Collected data
━━━━━━━━━━━━━━━━━━━━━━━━━━━━━━
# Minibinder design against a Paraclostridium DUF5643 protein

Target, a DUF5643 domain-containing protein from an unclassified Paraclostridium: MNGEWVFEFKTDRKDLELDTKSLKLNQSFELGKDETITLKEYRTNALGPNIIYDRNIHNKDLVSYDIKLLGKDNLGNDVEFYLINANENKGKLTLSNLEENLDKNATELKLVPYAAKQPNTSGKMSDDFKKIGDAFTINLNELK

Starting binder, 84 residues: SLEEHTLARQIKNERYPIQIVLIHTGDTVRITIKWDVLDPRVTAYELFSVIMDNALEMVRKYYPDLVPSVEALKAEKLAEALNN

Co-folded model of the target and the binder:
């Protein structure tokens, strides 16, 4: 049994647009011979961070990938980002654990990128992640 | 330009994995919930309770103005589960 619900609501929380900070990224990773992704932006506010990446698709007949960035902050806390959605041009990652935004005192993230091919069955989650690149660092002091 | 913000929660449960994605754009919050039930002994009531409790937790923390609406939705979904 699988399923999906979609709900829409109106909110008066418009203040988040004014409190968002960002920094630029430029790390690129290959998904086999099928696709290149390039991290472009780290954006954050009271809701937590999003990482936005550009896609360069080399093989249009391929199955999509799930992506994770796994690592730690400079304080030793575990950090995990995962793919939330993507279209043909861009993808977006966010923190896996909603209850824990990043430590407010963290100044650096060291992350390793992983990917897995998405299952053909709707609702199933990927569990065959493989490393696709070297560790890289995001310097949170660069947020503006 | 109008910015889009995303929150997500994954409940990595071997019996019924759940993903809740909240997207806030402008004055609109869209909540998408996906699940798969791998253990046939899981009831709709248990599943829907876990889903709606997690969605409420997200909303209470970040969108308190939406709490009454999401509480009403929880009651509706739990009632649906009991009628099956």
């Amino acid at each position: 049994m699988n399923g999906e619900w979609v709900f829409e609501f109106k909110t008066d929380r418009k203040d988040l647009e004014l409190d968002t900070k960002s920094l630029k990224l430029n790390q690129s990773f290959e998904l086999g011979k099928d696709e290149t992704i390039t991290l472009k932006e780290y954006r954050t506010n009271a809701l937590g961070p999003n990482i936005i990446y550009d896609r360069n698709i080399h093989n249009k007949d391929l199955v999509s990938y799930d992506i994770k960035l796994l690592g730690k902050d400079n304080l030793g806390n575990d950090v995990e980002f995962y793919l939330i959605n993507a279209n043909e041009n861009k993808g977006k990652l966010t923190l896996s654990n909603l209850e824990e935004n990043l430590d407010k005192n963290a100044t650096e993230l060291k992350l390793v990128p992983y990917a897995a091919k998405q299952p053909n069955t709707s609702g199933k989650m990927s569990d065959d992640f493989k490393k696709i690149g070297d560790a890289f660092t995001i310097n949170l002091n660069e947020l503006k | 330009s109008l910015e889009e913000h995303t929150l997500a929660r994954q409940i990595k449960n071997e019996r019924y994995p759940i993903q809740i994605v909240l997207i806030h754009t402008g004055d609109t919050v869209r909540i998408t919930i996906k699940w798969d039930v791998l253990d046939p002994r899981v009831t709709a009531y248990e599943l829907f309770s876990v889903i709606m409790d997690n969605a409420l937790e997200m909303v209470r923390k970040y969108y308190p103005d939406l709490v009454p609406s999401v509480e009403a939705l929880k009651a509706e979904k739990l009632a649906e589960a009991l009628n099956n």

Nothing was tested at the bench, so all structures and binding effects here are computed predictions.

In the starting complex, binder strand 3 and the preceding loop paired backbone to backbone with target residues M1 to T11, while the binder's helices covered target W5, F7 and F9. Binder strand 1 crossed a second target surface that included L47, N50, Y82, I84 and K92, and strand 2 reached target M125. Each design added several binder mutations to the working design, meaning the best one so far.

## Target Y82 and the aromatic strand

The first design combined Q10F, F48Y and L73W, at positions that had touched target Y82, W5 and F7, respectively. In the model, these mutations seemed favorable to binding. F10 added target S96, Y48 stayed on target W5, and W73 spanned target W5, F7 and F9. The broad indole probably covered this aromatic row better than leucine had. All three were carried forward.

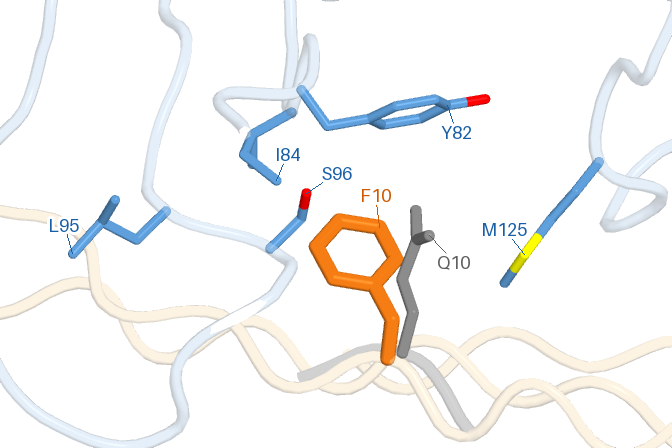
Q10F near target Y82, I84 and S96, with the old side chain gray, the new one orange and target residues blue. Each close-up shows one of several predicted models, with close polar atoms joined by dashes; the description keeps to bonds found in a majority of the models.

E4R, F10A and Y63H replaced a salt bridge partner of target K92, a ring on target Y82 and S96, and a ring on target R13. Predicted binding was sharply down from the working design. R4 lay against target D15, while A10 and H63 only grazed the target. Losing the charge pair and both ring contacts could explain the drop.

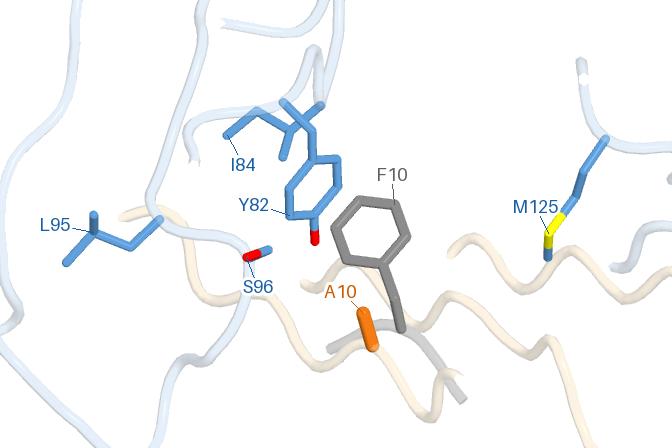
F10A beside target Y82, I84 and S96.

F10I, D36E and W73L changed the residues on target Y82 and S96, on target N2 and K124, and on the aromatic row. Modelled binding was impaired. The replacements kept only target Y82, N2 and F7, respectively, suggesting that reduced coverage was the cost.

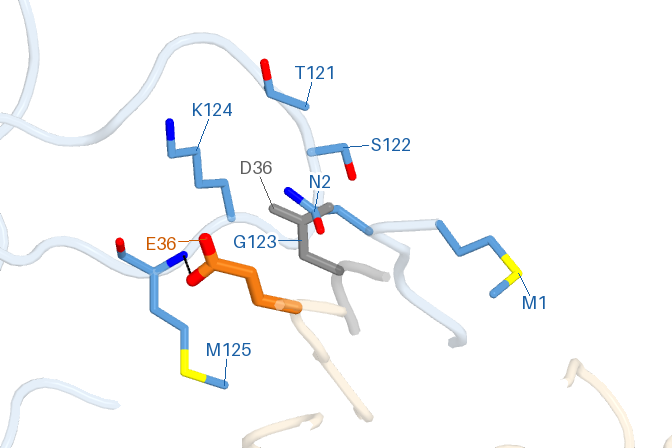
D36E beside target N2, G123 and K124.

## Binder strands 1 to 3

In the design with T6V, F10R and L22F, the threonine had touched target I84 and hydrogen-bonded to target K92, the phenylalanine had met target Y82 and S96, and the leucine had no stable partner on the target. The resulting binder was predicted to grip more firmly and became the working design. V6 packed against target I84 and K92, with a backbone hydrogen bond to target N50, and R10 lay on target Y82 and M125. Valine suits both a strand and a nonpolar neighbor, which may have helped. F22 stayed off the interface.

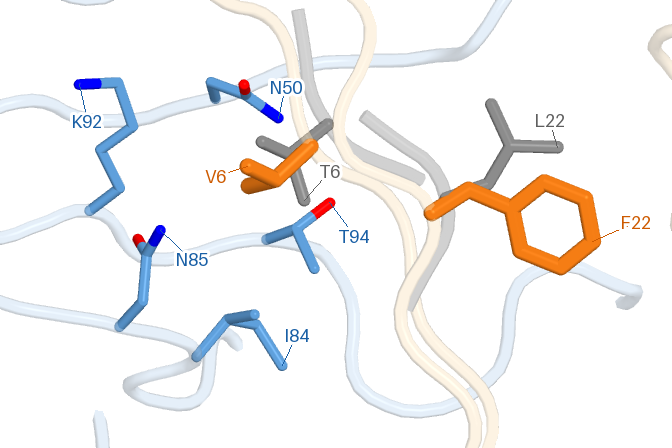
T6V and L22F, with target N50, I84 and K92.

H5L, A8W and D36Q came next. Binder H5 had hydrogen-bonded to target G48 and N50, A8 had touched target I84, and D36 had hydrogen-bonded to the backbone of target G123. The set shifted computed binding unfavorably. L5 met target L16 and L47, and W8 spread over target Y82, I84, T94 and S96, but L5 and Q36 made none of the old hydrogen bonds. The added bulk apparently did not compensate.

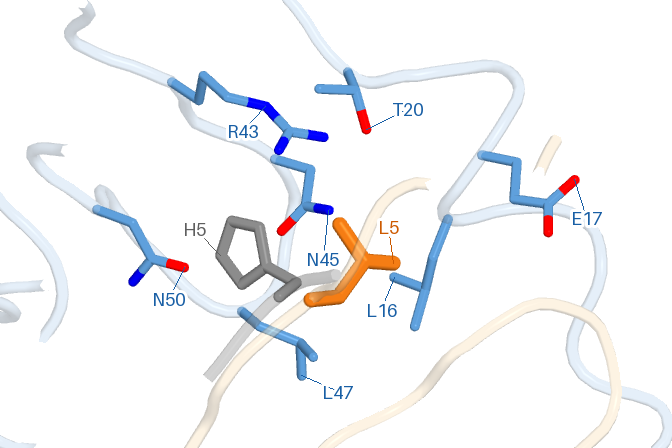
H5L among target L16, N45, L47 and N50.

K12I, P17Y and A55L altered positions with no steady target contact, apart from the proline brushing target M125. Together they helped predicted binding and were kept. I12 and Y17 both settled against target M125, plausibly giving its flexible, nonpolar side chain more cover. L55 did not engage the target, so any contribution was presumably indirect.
━━━━━━━━━━━━━━━━━━━━━━━━━━━━━━
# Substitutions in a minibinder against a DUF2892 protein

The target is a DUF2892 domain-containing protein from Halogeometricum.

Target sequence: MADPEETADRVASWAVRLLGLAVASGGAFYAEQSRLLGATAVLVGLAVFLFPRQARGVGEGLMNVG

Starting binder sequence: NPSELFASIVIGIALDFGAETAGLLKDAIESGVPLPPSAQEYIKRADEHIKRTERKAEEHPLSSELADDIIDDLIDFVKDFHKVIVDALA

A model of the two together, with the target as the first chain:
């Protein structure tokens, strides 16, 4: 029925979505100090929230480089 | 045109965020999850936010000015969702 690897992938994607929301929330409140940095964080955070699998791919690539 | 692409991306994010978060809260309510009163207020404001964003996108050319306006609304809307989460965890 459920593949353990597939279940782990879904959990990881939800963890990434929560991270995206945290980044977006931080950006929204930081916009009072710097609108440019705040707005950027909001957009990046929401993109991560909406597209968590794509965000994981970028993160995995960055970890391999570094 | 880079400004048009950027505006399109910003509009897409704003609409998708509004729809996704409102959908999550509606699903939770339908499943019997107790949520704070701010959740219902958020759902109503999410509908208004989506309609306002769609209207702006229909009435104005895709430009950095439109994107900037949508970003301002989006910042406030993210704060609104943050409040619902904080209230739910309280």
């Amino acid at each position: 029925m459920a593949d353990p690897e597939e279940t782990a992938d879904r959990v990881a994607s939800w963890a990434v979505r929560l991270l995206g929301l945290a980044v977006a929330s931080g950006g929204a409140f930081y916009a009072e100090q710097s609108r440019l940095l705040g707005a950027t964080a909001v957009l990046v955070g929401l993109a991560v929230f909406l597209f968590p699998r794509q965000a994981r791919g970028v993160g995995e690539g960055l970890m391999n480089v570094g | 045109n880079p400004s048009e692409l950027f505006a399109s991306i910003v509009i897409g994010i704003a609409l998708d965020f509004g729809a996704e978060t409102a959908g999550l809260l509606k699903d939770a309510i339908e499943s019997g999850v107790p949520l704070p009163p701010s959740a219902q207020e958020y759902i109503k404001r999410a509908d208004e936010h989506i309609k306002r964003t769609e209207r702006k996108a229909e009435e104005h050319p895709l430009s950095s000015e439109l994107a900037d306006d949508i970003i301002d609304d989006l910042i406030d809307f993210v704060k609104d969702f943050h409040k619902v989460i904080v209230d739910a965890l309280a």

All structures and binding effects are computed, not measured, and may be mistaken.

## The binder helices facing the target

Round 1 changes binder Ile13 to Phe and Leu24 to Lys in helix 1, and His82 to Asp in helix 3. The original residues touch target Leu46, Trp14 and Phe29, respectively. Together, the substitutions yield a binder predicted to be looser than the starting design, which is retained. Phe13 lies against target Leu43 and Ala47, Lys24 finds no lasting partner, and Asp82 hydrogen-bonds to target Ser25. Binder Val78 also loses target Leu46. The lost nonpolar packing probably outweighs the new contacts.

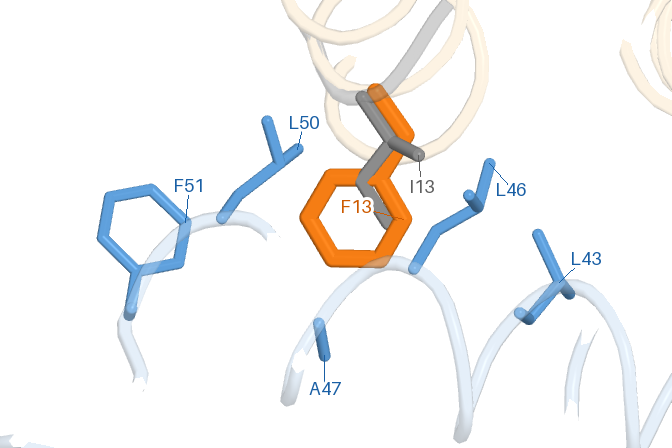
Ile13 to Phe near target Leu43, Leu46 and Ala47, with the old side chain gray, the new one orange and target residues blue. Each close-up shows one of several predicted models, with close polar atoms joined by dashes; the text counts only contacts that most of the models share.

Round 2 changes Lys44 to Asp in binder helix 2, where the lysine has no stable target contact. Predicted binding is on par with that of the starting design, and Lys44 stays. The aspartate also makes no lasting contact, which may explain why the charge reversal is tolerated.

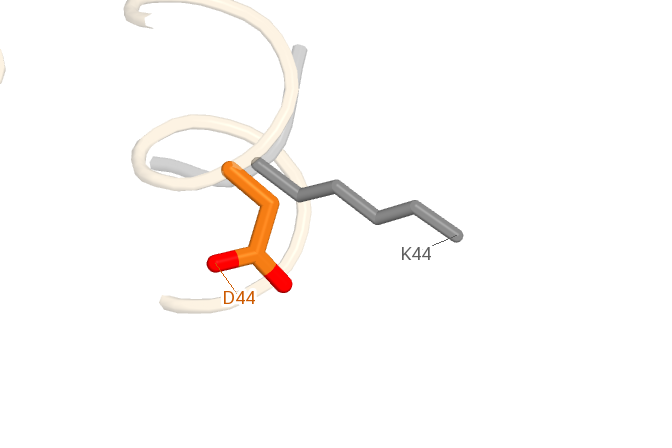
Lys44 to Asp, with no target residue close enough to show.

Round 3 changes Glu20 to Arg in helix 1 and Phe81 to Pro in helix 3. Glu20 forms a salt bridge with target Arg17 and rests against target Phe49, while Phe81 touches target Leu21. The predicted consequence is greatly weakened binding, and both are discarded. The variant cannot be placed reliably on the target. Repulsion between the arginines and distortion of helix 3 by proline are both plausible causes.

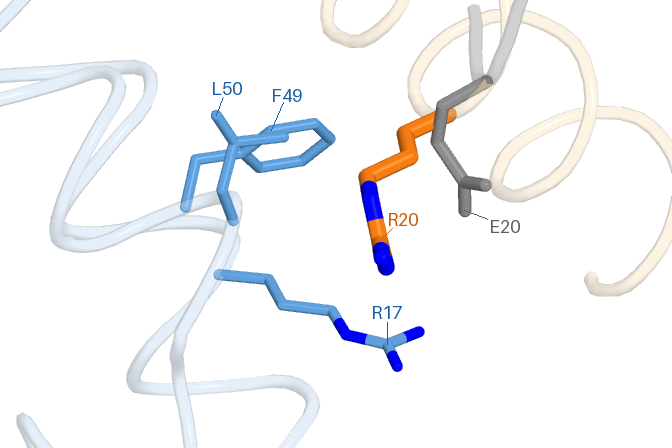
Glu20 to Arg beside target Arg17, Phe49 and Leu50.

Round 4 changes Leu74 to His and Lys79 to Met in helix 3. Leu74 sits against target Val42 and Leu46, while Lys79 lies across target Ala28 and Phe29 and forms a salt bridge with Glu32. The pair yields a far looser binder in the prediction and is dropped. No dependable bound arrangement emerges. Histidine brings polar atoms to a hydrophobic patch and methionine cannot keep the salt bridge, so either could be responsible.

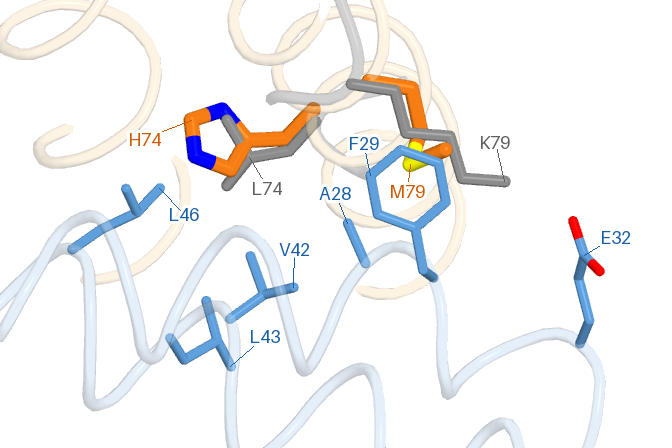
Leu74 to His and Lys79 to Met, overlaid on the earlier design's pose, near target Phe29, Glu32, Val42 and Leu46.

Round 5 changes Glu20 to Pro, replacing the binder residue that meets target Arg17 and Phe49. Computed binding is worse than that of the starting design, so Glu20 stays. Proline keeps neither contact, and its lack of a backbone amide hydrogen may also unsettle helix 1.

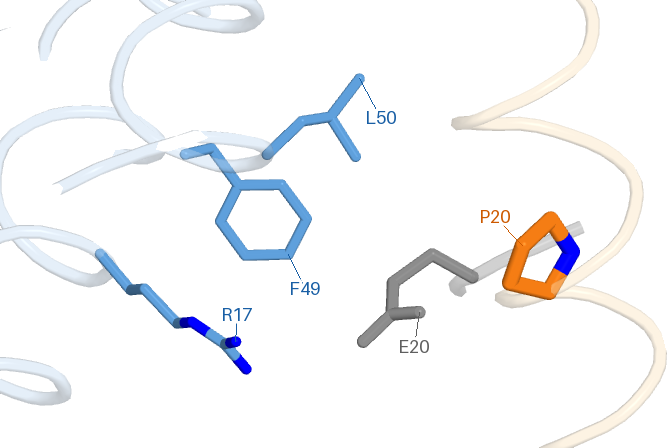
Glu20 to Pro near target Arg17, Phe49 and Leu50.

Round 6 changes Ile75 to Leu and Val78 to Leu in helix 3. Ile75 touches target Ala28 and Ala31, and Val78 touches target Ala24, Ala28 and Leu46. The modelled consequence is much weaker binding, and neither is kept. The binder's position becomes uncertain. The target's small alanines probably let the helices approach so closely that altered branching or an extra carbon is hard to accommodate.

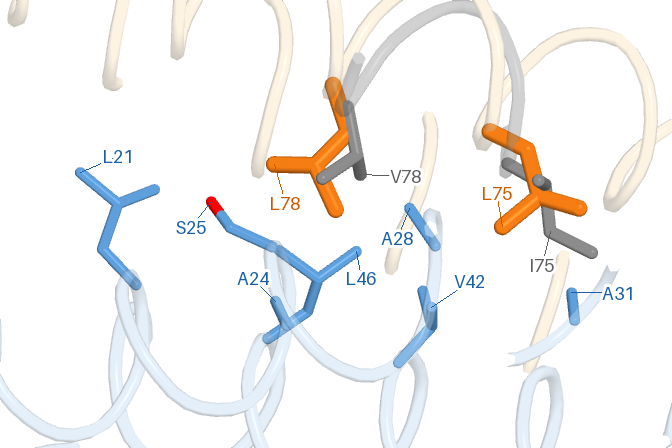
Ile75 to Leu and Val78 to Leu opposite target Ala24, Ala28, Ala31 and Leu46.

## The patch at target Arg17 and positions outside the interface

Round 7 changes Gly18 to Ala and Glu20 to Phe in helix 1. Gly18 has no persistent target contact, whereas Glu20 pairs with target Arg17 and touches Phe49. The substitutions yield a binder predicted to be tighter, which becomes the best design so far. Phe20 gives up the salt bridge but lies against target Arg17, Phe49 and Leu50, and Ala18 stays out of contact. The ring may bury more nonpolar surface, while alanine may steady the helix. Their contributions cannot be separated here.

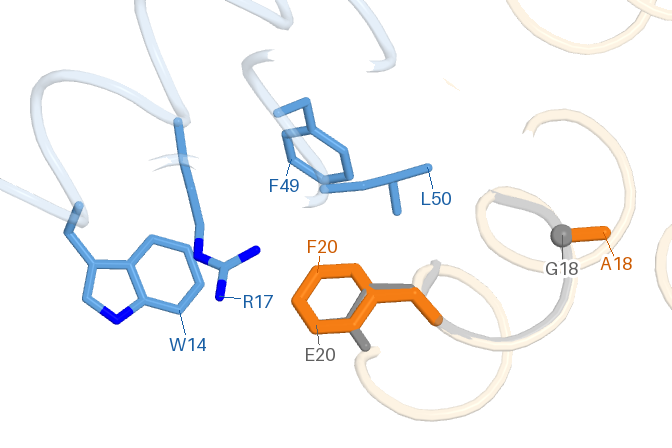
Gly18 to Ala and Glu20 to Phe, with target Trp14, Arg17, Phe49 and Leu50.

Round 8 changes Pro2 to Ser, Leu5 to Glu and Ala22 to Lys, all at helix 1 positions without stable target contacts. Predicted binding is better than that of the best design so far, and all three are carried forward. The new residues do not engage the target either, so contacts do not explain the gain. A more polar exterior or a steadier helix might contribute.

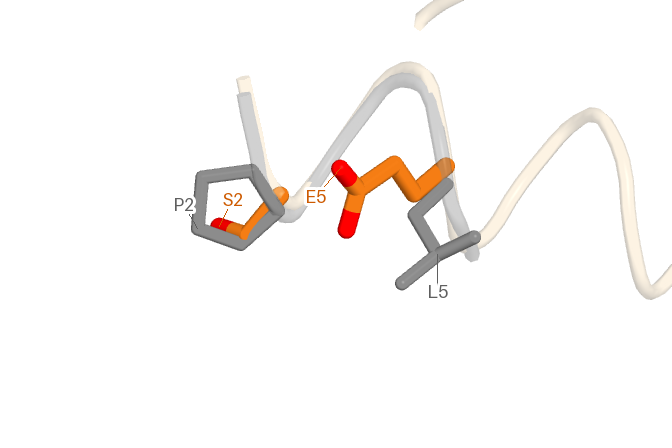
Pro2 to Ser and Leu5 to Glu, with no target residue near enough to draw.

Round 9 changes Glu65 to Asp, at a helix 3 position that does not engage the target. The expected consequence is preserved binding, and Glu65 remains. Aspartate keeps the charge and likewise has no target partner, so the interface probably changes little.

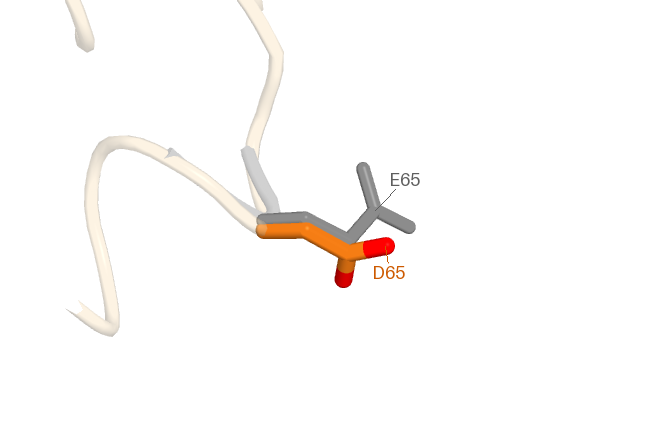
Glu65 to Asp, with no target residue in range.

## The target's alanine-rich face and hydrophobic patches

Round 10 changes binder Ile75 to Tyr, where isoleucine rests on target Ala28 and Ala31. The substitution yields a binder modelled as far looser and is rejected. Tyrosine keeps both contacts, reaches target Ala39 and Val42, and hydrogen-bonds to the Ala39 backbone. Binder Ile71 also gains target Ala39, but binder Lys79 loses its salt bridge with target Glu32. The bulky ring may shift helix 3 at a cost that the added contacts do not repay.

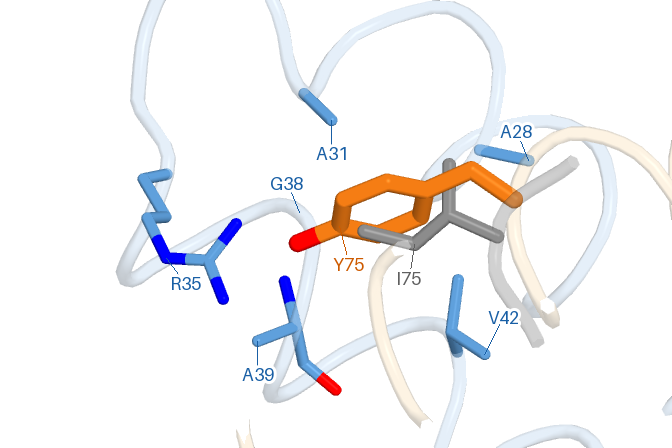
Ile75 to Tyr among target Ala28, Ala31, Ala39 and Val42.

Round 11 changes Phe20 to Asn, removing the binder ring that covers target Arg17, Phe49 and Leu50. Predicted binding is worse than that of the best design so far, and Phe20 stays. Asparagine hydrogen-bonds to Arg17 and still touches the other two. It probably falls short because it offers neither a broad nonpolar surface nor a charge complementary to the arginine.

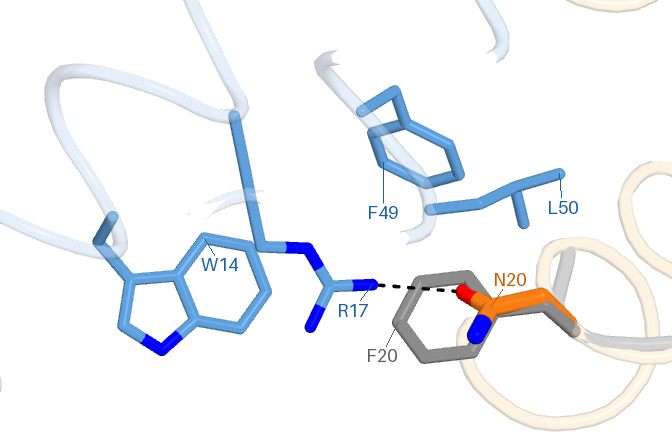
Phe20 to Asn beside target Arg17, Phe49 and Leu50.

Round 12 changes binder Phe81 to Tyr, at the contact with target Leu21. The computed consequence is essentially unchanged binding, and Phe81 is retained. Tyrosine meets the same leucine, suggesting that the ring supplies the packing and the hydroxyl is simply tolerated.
━━━━━━━━━━━━━━━━━━━━━━━━━━━━━━
TASK DESCRIPTION »
Starting at the line containing "Round 10 changes" and finishing at the line containing "Round 12 changes", return those lines exactly as they appear above, without the pictures.

ANSWER FOR THIS EXERCISE »
Round 10 changes binder Ile75 to Tyr, where isoleucine rests on target Ala28 and Ala31. The substitution yields a binder modelled as far looser and is rejected. Tyrosine keeps both contacts, reaches target Ala39 and Val42, and hydrogen-bonds to the Ala39 backbone. Binder Ile71 also gains target Ala39, but binder Lys79 loses its salt bridge with target Glu32. The bulky ring may shift helix 3 at a cost that the added contacts do not repay.

Ile75 to Tyr among target Ala28, Ala31, Ala39 and Val42.

Round 11 changes Phe20 to Asn, removing the binder ring that covers target Arg17, Phe49 and Leu50. Predicted binding is worse than that of the best design so far, and Phe20 stays. Asparagine hydrogen-bonds to Arg17 and still touches the other two. It probably falls short because it offers neither a broad nonpolar surface nor a charge complementary to the arginine.

Phe20 to Asn beside target Arg17, Phe49 and Leu50.

Round 12 changes binder Phe81 to Tyr, at the contact with target Leu21. The computed consequence is essentially unchanged binding, and Phe81 is retained. Tyrosine meets the same leucine, suggesting that the ring supplies the packing and the hydroxyl is simply tolerated.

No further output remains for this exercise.